Collected data entries:
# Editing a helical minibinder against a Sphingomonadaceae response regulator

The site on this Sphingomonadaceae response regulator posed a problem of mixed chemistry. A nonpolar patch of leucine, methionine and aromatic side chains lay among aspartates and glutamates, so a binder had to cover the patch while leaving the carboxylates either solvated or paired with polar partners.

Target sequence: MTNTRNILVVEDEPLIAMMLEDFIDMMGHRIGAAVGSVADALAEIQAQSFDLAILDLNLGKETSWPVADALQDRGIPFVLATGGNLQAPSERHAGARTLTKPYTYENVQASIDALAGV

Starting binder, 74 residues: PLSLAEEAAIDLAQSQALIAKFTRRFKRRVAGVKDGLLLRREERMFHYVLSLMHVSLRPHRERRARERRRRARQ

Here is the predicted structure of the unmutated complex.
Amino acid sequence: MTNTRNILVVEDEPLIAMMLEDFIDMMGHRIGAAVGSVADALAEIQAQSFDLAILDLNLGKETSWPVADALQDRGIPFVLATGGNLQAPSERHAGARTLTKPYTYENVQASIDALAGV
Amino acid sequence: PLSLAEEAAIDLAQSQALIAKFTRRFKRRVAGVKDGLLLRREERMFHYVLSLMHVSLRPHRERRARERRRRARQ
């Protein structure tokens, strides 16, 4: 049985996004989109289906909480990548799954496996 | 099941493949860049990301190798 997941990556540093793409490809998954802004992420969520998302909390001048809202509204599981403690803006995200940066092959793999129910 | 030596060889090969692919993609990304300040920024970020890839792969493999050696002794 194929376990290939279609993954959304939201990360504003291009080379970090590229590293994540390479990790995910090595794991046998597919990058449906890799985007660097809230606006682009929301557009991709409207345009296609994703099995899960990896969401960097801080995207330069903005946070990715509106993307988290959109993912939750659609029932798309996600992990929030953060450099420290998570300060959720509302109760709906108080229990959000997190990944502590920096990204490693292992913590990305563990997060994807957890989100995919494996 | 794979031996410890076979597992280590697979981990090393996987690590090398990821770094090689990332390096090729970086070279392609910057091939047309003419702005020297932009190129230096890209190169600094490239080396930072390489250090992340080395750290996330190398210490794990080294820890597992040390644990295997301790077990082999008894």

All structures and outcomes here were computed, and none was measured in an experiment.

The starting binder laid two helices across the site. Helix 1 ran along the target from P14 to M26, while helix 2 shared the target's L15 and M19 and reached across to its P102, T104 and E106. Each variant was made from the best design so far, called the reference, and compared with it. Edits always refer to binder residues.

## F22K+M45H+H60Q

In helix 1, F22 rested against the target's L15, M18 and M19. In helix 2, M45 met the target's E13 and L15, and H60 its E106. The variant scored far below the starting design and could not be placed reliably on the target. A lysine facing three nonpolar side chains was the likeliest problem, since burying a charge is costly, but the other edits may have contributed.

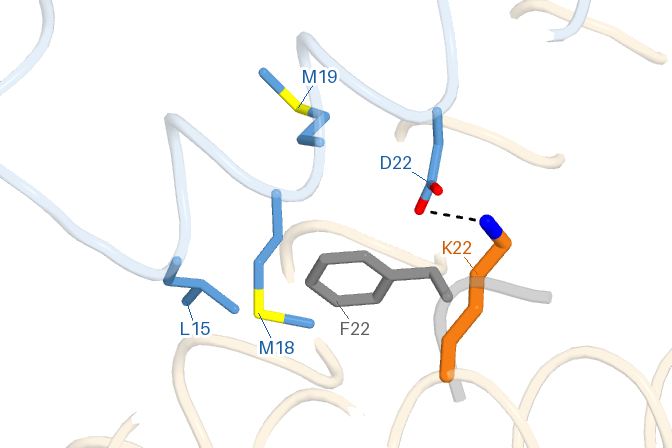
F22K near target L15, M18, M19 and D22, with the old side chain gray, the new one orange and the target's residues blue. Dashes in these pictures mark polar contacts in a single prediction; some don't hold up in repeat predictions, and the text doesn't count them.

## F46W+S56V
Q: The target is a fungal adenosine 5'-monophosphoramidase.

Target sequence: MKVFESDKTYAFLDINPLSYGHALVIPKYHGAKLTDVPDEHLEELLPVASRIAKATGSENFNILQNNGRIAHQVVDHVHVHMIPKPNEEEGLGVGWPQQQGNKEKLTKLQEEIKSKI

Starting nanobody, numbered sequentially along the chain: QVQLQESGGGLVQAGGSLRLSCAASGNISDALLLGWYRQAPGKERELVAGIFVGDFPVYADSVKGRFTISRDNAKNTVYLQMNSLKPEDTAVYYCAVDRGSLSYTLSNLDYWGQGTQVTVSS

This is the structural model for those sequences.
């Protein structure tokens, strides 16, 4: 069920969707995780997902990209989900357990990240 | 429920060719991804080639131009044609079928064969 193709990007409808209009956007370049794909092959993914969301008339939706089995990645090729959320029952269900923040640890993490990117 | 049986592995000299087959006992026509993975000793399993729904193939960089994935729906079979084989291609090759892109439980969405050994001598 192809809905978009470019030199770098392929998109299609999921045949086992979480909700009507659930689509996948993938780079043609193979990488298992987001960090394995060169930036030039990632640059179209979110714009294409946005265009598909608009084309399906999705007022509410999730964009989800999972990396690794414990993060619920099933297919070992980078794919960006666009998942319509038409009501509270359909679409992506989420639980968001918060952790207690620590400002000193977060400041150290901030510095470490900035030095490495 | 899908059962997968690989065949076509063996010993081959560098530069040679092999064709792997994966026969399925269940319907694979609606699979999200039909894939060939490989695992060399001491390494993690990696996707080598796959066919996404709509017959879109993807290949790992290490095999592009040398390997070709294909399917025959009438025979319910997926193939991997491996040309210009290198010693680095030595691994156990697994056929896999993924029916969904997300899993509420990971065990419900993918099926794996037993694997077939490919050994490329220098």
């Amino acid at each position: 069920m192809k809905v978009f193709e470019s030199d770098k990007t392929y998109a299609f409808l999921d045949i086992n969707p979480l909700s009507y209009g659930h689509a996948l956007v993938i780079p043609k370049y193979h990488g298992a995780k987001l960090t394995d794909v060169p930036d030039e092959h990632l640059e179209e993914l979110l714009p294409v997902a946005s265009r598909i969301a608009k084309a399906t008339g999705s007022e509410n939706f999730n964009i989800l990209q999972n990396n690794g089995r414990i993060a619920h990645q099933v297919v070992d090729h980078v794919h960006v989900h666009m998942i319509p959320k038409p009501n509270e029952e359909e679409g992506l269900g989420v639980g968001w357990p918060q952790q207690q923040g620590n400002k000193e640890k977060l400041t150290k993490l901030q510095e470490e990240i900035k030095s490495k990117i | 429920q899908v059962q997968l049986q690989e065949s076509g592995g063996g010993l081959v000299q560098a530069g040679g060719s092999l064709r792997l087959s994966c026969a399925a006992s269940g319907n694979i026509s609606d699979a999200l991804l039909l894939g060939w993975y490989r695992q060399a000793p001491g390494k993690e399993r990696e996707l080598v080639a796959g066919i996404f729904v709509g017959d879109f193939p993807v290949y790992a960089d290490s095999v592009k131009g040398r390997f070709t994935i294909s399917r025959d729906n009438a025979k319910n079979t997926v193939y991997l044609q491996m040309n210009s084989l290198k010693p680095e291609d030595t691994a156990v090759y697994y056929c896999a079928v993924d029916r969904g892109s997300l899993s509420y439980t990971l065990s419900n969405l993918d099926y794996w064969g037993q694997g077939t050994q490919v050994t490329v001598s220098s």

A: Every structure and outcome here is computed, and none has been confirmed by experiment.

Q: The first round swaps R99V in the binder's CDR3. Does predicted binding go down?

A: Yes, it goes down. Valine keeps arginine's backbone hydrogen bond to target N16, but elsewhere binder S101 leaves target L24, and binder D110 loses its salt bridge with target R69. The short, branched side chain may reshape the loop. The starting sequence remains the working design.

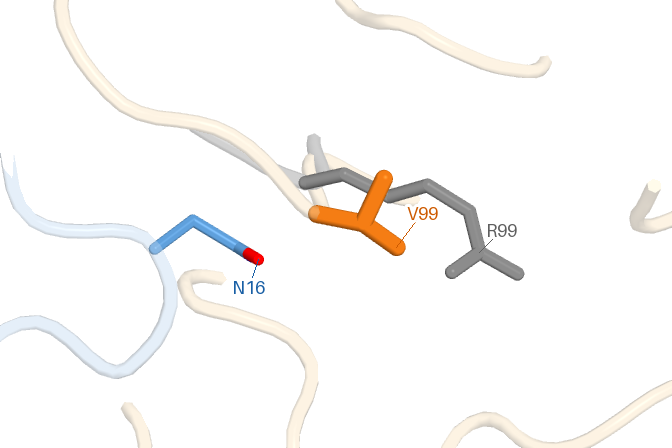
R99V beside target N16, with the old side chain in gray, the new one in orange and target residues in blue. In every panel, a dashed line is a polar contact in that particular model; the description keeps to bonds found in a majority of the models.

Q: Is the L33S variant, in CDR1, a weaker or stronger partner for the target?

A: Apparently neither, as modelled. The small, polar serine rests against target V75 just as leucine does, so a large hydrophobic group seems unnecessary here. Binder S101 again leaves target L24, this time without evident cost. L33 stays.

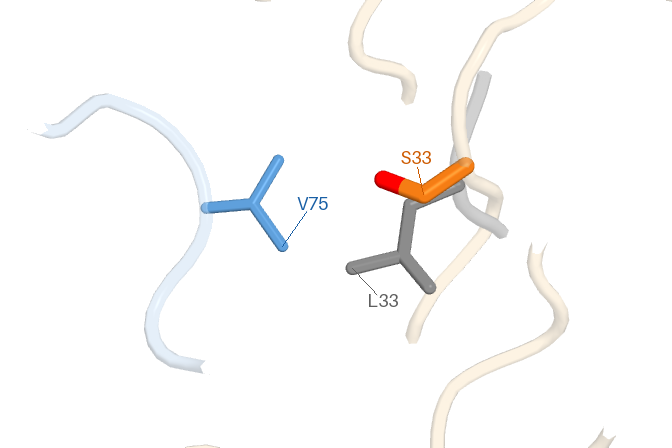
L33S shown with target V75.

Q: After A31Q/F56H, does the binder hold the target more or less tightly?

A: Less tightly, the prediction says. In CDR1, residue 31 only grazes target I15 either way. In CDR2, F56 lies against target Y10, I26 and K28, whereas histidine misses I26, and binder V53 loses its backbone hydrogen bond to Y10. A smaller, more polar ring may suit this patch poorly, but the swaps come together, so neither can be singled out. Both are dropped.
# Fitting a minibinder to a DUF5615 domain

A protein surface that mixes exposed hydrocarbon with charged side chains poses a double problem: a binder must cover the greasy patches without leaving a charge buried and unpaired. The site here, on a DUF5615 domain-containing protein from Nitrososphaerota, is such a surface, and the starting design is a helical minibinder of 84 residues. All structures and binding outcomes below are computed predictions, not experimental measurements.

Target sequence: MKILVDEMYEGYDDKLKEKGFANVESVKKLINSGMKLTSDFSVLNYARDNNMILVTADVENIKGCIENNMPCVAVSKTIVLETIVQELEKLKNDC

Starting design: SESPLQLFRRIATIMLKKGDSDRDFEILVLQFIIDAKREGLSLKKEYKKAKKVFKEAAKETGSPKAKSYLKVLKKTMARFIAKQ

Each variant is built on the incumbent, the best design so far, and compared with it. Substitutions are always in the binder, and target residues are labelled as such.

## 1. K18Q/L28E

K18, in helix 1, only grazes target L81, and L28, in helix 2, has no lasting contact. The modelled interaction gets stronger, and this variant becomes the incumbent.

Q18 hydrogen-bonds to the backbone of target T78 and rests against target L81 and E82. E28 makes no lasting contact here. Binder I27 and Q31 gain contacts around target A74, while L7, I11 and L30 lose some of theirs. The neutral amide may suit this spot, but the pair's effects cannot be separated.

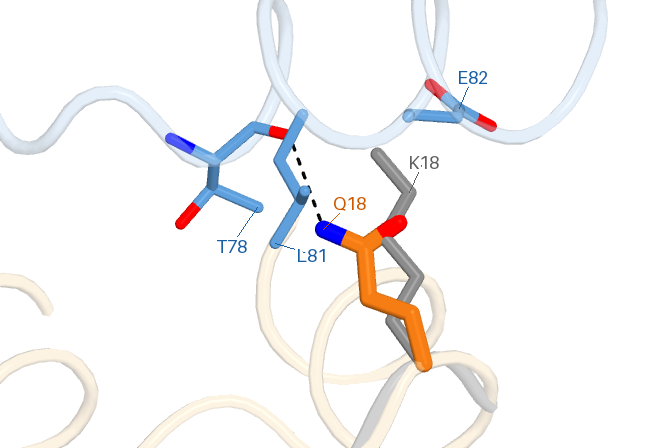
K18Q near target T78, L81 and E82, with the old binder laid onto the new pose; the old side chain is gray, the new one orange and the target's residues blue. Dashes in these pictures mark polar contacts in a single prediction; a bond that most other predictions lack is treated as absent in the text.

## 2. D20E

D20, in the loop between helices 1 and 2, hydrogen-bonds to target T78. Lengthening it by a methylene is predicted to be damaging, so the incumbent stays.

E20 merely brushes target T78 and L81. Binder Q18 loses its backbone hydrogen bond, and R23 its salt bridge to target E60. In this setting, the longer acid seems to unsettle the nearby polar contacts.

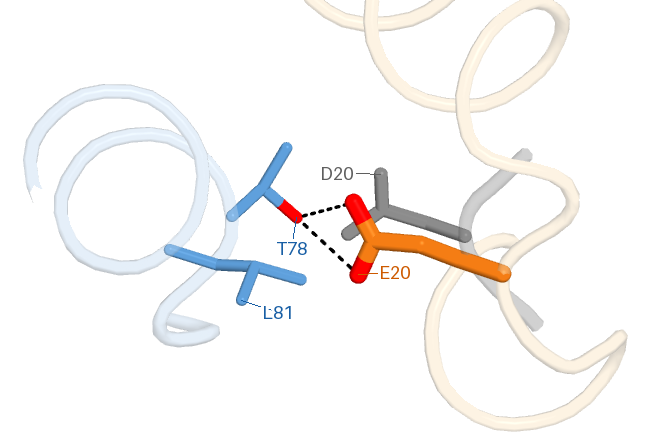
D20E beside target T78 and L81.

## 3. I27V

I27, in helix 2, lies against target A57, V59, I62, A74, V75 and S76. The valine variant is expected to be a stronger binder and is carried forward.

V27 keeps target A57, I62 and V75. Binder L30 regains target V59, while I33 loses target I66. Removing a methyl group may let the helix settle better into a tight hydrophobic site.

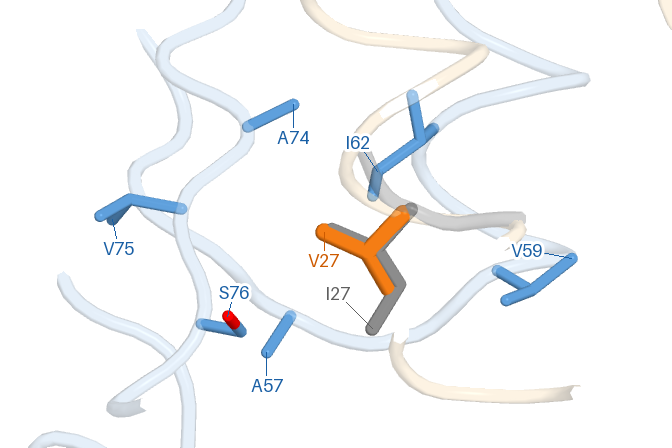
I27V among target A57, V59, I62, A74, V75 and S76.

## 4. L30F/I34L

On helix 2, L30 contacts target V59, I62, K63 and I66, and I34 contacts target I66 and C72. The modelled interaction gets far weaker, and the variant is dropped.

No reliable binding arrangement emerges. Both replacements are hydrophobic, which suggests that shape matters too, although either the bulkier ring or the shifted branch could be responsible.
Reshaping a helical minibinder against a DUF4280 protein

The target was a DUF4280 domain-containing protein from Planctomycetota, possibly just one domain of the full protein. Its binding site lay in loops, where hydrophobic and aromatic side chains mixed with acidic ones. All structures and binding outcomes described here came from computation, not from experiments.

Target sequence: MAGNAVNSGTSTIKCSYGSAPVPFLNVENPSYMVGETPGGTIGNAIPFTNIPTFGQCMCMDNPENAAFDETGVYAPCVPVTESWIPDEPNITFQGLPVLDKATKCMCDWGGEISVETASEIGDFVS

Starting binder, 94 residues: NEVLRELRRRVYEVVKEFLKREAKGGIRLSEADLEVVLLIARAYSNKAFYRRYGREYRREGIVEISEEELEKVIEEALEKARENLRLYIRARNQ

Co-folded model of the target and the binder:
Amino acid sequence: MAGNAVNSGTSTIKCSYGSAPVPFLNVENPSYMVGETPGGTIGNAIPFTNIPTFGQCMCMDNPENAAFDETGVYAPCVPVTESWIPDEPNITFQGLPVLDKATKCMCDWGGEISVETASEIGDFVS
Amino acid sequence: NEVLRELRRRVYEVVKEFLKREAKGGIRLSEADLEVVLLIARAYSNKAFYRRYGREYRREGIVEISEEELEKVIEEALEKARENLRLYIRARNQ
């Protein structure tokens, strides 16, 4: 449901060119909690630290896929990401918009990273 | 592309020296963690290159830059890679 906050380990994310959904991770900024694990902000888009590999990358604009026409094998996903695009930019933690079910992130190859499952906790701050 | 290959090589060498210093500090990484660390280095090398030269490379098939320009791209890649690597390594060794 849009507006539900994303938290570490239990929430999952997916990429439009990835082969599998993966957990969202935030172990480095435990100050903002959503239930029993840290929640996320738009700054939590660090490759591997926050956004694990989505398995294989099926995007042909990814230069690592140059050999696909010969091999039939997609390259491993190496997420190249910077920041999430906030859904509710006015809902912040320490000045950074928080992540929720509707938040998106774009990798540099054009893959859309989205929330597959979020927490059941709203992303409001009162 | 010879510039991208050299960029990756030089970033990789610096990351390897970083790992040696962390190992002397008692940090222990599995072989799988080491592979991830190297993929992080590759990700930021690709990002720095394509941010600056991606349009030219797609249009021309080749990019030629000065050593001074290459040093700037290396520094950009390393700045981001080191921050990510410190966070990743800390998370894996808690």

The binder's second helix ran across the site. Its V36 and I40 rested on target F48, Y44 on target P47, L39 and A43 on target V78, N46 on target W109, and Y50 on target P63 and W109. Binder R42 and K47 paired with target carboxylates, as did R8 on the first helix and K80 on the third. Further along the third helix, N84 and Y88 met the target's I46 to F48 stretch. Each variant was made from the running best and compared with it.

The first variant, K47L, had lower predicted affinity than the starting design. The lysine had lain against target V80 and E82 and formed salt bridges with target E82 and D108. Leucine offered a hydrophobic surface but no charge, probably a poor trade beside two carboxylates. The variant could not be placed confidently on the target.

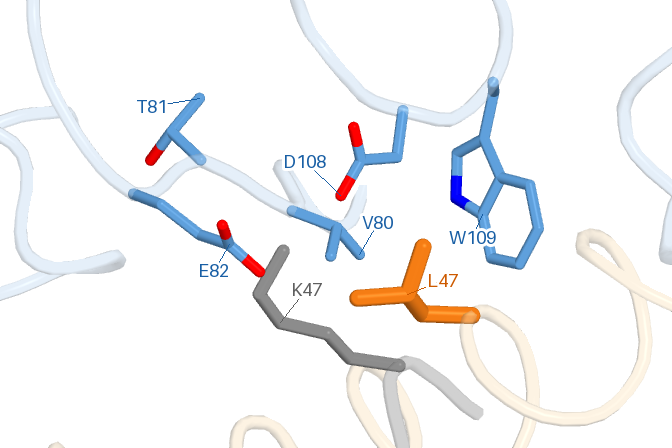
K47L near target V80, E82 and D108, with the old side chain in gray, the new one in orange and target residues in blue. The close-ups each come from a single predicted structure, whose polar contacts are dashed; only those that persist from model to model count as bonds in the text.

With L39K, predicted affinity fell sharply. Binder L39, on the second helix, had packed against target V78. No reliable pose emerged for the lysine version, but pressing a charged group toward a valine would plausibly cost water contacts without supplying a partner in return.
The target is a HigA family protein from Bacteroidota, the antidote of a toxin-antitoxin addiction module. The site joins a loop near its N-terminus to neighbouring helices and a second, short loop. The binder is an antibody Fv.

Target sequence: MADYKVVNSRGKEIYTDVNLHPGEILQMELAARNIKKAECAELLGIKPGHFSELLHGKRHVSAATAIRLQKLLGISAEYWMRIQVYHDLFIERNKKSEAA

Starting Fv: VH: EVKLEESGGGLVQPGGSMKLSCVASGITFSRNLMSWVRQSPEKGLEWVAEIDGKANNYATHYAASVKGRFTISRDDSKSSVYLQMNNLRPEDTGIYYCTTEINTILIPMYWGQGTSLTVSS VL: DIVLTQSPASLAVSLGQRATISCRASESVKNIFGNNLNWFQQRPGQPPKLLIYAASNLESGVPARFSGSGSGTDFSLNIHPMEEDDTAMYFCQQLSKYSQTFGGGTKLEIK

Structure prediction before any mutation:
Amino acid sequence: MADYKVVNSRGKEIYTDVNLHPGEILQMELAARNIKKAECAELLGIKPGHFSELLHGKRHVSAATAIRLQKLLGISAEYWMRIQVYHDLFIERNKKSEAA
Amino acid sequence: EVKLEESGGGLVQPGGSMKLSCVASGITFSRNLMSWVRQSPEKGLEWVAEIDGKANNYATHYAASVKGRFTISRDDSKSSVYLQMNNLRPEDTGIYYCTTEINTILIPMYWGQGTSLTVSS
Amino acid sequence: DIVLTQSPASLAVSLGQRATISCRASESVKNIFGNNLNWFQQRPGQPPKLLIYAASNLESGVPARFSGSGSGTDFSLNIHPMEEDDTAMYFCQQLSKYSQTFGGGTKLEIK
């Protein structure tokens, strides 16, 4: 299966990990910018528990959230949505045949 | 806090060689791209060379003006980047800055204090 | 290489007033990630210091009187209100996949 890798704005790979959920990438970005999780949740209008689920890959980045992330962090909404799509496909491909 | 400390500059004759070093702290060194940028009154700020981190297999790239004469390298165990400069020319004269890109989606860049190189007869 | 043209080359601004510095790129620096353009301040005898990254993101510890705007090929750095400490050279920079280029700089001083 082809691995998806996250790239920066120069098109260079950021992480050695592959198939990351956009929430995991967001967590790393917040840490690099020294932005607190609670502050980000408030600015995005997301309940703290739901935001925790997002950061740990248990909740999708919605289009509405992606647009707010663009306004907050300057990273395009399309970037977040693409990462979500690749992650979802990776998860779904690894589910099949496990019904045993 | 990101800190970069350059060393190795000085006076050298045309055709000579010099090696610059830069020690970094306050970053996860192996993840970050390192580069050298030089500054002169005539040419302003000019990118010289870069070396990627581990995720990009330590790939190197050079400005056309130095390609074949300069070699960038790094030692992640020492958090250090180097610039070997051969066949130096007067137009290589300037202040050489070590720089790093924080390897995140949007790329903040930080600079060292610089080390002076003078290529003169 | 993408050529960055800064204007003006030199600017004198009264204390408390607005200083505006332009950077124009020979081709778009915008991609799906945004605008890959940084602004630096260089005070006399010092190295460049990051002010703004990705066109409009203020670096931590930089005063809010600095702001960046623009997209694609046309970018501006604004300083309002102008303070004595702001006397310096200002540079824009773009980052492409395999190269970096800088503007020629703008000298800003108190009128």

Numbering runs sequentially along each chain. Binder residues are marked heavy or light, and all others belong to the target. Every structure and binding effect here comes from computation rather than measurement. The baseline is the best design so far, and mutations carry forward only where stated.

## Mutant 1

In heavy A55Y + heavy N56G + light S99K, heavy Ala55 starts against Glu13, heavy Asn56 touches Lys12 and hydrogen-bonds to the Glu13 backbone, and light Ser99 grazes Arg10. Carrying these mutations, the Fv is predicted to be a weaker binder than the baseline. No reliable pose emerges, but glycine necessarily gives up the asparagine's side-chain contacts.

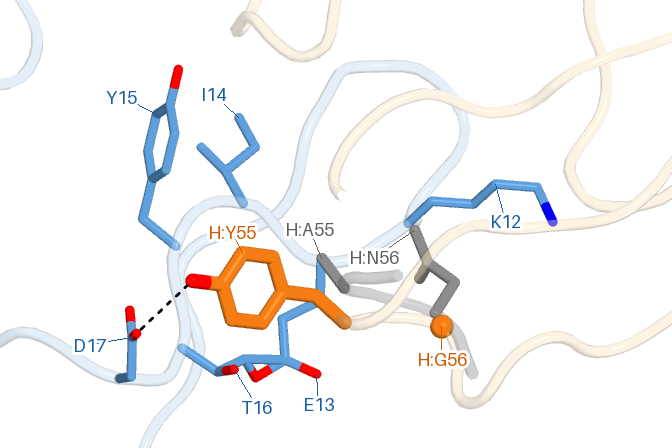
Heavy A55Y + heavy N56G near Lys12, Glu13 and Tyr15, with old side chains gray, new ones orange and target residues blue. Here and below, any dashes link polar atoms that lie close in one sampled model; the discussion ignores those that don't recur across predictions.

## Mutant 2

** WORK INSTRUCTIONS **
What's needed is an exact copy of the lines above from the one with "Each variant is" through the one with "D20, in the", both included; the pictures stay out.

** WRITTEN RESPONSE **
Each variant is built on the incumbent, the best design so far, and compared with it. Substitutions are always in the binder, and target residues are labelled as such.

## 1. K18Q/L28E

K18, in helix 1, only grazes target L81, and L28, in helix 2, has no lasting contact. The modelled interaction gets stronger, and this variant becomes the incumbent.

Q18 hydrogen-bonds to the backbone of target T78 and rests against target L81 and E82. E28 makes no lasting contact here. Binder I27 and Q31 gain contacts around target A74, while L7, I11 and L30 lose some of theirs. The neutral amide may suit this spot, but the pair's effects cannot be separated.

K18Q near target T78, L81 and E82, with the old binder laid onto the new pose; the old side chain is gray, the new one orange and the target's residues blue. Dashes in these pictures mark polar contacts in a single prediction; a bond that most other predictions lack is treated as absent in the text.

## 2. D20E

D20, in the loop between helices 1 and 2, hydrogen-bonds to target T78. Lengthening it by a methylene is predicted to be damaging, so the incumbent stays.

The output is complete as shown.